TASK REQUIREMENTS:
Look at each line below and count those with the word "keeps"; the answer is that number only.

INPUT MATERIAL:
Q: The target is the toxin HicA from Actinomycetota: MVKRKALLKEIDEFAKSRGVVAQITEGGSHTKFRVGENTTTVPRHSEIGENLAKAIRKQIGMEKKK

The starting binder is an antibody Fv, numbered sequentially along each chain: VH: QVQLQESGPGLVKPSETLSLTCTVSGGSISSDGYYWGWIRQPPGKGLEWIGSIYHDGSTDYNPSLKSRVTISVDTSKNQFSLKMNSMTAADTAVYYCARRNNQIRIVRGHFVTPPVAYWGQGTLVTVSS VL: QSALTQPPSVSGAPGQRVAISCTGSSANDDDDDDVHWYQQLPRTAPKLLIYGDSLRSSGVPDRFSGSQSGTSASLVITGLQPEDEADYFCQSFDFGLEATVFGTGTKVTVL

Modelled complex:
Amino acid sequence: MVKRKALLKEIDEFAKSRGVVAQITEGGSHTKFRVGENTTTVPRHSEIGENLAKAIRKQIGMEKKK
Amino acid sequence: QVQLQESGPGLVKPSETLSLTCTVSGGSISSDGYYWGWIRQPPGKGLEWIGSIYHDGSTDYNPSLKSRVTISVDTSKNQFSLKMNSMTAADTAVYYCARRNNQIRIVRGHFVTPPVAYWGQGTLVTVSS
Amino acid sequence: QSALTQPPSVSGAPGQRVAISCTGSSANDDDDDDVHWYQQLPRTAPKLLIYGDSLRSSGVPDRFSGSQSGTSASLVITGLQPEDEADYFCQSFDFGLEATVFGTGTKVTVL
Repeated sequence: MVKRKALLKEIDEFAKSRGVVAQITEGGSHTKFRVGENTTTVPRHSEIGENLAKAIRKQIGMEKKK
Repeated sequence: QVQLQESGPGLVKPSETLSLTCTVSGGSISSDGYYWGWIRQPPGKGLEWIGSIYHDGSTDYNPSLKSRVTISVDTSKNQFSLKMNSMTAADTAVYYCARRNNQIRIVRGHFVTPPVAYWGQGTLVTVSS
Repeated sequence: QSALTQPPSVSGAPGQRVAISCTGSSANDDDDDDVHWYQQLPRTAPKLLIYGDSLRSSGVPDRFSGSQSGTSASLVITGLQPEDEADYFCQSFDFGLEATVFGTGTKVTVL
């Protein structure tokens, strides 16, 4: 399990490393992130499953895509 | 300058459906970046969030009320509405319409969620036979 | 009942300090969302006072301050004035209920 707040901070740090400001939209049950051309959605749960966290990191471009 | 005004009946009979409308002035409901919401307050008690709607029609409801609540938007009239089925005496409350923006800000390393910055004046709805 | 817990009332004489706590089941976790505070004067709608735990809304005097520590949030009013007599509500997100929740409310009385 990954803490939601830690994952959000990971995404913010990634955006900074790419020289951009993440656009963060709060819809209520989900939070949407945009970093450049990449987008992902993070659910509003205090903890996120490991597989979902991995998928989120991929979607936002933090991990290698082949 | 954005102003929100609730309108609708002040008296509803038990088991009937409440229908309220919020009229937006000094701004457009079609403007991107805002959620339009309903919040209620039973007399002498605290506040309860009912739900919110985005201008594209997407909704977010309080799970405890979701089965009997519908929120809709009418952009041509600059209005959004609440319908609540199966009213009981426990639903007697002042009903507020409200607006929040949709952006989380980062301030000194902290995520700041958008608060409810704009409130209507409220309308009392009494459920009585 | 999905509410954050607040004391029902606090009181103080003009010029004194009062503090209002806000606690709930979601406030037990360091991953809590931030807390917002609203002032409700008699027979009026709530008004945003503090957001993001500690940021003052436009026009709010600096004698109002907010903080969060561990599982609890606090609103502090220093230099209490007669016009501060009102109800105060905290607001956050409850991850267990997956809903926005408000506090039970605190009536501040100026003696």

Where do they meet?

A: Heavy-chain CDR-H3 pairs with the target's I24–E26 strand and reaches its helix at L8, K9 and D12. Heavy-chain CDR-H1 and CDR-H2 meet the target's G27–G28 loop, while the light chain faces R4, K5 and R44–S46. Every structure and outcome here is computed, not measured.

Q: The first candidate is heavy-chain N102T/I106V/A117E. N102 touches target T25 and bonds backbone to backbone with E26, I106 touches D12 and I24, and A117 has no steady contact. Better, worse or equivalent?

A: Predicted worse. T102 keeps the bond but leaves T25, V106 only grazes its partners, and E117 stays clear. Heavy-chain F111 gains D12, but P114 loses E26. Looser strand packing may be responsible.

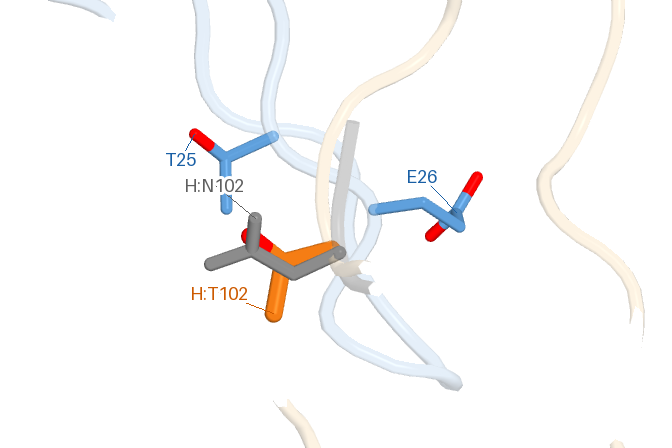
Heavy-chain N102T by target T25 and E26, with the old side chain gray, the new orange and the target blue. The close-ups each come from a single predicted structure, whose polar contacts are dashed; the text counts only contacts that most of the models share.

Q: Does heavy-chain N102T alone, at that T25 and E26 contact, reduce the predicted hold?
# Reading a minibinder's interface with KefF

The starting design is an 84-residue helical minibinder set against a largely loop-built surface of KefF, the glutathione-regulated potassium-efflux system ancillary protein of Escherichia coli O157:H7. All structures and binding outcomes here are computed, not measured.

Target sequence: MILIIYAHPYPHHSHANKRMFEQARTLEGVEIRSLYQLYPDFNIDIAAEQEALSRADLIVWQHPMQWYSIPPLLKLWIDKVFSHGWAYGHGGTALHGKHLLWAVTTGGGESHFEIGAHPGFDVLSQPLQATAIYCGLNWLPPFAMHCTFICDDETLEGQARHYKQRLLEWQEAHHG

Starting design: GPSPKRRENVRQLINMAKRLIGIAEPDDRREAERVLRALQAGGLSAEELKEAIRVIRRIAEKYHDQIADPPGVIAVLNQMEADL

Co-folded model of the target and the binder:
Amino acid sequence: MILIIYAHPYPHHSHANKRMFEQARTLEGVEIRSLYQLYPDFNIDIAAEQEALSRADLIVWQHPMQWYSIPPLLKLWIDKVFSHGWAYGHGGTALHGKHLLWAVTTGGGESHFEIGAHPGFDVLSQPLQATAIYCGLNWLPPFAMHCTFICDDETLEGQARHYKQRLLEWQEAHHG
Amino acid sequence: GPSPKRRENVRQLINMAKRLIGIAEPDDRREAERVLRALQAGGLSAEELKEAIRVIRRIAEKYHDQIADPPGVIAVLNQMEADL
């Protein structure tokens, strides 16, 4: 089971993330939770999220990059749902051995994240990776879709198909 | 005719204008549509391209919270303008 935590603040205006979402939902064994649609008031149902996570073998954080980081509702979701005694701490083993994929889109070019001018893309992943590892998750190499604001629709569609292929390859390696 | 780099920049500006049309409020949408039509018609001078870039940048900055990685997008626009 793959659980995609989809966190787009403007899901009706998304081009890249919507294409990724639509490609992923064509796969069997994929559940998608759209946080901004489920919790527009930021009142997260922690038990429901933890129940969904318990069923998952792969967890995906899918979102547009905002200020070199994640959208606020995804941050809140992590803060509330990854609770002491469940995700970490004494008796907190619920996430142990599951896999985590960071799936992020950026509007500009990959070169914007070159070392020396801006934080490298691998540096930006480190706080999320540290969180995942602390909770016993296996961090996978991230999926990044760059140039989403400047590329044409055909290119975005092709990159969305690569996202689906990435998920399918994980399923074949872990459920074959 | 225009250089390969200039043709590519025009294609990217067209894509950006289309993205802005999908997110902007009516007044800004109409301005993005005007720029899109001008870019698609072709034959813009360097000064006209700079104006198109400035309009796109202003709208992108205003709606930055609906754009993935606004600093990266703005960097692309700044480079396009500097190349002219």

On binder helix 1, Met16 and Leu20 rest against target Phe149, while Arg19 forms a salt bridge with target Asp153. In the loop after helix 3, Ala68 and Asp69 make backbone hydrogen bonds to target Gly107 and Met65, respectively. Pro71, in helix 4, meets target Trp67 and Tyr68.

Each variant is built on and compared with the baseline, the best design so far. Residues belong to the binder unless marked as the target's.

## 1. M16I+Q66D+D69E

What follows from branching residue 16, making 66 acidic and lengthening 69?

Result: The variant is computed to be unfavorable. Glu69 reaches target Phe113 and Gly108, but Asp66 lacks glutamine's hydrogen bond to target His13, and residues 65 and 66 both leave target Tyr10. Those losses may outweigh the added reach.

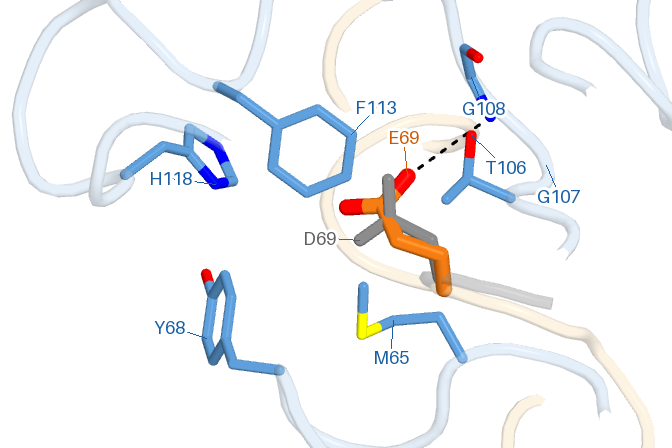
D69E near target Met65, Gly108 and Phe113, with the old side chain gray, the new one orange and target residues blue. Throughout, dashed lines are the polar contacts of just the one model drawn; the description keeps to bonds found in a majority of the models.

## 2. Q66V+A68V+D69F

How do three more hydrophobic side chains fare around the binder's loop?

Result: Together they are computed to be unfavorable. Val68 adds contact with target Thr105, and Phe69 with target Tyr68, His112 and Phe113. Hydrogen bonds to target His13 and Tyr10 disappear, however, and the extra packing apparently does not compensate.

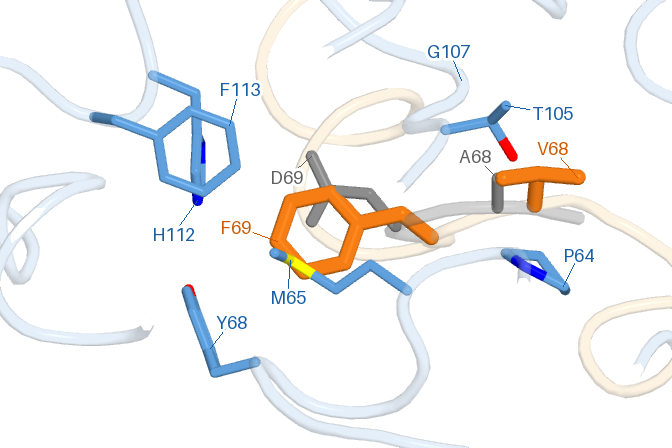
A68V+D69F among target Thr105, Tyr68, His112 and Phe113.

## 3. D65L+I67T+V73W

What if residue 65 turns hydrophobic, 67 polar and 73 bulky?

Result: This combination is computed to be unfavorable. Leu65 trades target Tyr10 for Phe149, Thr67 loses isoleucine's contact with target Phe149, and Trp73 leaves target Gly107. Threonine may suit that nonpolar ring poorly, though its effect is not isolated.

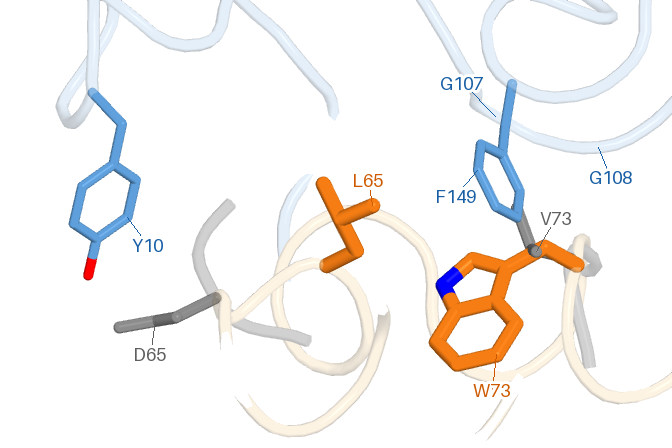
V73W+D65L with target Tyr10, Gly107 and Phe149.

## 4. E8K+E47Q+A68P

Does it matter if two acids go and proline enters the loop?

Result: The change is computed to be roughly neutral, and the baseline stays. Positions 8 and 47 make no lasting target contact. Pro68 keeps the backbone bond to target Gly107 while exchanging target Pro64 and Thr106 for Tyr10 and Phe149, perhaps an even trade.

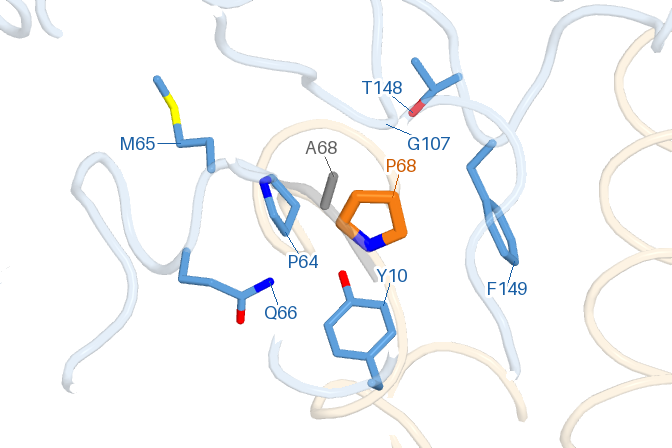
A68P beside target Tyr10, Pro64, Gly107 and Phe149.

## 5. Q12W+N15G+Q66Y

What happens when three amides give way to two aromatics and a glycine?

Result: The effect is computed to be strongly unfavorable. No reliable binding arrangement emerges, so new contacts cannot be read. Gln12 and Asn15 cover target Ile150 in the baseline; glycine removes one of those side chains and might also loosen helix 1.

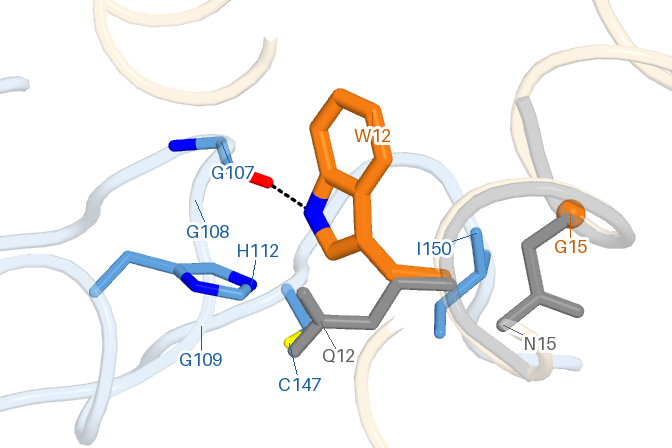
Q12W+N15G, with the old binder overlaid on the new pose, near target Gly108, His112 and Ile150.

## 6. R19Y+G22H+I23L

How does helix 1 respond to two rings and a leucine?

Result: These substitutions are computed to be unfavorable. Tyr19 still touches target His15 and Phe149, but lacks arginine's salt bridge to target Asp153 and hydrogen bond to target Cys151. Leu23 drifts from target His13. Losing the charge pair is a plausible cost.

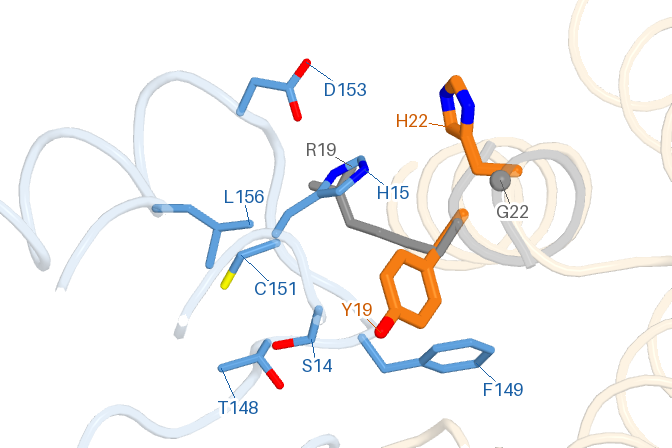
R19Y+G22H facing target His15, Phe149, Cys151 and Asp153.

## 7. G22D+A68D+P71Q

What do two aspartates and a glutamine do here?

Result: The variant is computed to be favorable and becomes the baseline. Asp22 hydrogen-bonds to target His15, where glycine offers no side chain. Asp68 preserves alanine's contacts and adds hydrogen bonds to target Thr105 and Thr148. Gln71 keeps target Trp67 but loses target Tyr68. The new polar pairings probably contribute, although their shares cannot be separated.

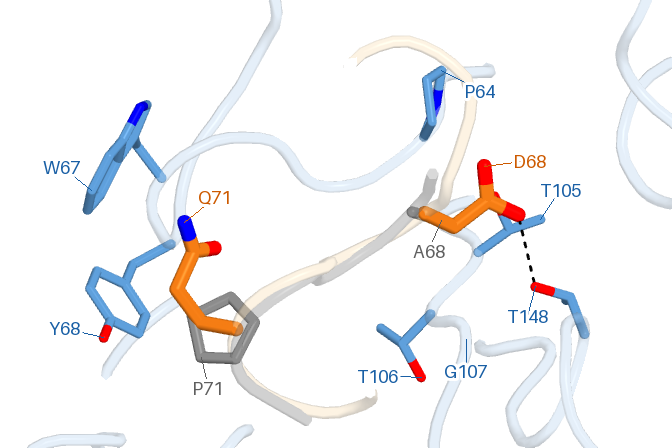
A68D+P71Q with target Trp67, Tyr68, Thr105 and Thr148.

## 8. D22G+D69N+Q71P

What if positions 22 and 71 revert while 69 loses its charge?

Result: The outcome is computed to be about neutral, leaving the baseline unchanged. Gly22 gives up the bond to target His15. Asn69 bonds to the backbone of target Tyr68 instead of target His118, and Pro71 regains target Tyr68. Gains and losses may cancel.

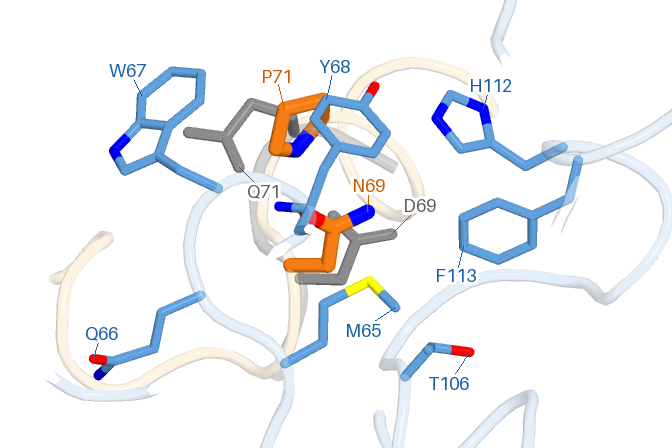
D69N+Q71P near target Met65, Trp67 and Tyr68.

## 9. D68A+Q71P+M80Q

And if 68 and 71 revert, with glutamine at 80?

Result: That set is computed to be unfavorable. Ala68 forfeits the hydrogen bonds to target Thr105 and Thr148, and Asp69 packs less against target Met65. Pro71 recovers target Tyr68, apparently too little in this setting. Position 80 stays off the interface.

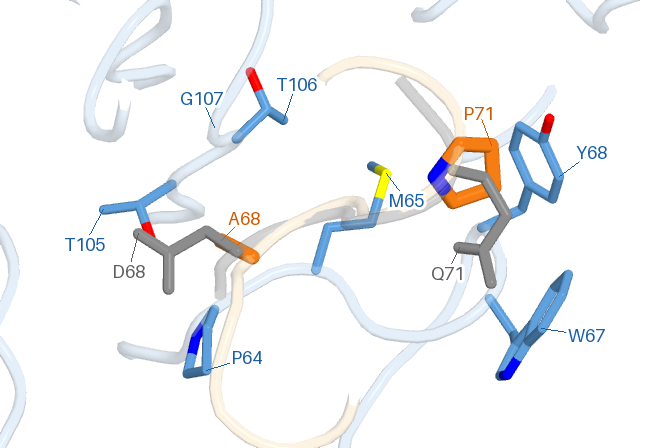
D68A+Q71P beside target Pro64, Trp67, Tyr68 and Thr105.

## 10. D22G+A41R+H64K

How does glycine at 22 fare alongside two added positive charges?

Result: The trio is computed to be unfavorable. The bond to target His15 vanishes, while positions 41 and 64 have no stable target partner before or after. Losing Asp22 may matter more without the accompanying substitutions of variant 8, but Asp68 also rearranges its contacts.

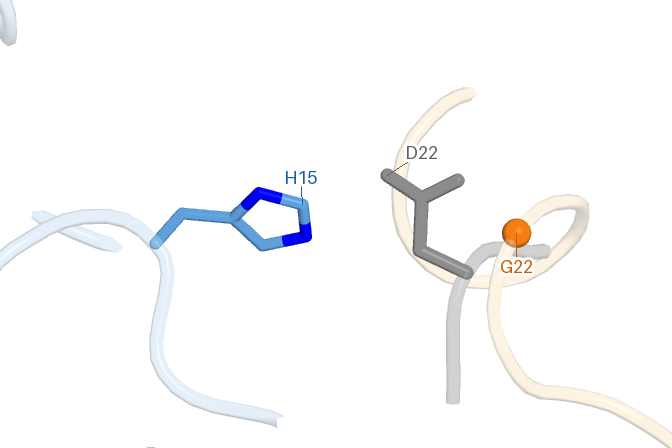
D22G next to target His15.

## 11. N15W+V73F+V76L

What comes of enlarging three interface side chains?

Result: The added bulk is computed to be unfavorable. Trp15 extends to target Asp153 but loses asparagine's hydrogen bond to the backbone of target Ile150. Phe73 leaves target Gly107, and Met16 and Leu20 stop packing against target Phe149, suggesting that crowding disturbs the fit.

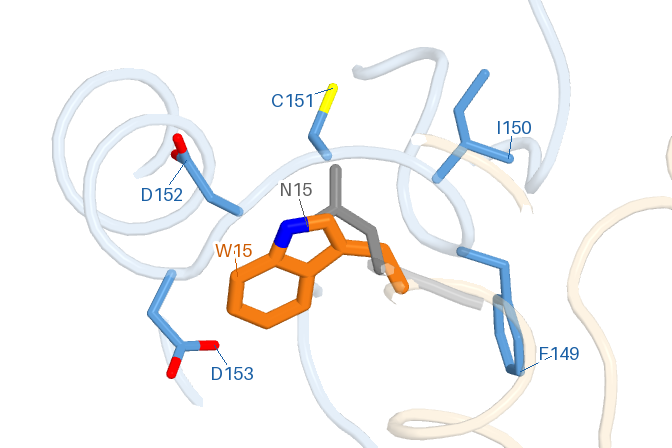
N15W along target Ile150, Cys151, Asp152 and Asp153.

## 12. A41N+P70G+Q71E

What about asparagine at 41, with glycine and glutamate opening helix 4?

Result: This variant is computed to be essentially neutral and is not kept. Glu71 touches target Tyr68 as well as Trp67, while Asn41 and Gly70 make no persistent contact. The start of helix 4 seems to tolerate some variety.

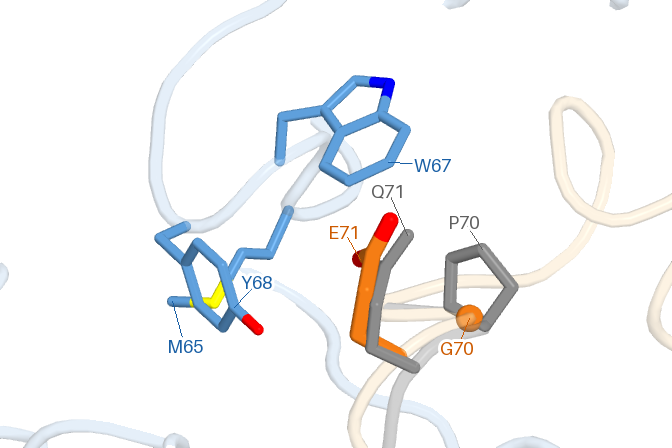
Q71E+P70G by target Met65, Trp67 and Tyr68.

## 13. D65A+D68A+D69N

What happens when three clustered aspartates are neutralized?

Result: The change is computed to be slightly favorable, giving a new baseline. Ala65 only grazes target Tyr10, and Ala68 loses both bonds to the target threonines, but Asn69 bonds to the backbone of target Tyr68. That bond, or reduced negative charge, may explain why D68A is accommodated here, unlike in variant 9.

RESPONSE AREA:
4